» EXTRACTED INFORMATION:
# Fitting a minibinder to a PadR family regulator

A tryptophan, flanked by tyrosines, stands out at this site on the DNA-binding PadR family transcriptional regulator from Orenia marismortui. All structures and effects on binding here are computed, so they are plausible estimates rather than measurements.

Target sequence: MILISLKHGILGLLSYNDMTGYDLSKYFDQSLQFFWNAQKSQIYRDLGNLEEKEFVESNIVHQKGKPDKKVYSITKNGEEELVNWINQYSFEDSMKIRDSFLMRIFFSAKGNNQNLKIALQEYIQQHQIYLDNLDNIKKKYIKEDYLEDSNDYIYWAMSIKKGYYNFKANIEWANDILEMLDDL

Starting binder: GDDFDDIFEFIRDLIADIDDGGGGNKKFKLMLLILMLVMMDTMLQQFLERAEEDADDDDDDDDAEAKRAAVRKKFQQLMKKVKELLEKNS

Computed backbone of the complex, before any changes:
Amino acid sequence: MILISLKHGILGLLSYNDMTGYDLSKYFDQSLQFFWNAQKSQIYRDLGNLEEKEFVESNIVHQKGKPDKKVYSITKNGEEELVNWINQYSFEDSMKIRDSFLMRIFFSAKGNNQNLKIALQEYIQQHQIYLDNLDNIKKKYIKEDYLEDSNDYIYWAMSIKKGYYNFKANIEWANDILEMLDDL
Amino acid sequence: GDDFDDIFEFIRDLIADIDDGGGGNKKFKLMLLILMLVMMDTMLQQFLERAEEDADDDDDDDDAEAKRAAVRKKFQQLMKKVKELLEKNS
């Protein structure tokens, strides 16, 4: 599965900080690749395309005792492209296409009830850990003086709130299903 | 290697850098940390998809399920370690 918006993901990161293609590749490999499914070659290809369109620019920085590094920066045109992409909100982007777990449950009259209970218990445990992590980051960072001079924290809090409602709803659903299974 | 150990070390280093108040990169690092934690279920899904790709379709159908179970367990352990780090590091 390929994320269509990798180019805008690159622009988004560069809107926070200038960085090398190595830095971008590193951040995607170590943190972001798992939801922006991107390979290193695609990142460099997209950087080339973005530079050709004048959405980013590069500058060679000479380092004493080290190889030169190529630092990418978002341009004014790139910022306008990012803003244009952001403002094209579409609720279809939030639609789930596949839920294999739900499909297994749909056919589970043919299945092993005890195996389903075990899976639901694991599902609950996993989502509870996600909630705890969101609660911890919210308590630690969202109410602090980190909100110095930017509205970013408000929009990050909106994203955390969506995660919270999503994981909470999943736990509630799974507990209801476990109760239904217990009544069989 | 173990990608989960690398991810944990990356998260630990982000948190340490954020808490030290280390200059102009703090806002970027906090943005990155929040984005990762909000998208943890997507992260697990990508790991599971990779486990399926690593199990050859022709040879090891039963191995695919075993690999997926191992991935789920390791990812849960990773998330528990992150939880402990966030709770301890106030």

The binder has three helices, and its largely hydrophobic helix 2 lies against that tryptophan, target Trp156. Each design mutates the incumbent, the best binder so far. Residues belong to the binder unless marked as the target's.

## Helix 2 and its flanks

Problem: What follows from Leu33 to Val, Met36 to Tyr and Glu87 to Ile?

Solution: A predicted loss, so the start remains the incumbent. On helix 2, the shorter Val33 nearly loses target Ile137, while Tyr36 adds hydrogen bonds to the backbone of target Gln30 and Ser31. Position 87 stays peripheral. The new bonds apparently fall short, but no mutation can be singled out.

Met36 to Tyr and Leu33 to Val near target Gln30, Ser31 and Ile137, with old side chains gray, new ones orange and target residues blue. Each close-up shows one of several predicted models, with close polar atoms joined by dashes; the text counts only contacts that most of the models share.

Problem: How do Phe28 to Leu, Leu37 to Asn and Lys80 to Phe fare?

» PROBLEM DESCRIPTION: The lines to return are those with the string "acid" in them; copy each from the entries above.

» REPLY TO THE TASK:
Amino acid sequence: MILISLKHGILGLLSYNDMTGYDLSKYFDQSLQFFWNAQKSQIYRDLGNLEEKEFVESNIVHQKGKPDKKVYSITKNGEEELVNWINQYSFEDSMKIRDSFLMRIFFSAKGNNQNLKIALQEYIQQHQIYLDNLDNIKKKYIKEDYLEDSNDYIYWAMSIKKGYYNFKANIEWANDILEMLDDL
Amino acid sequence: GDDFDDIFEFIRDLIADIDDGGGGNKKFKLMLLILMLVMMDTMLQQFLERAEEDADDDDDDDDAEAKRAAVRKKFQQLMKKVKELLEKNS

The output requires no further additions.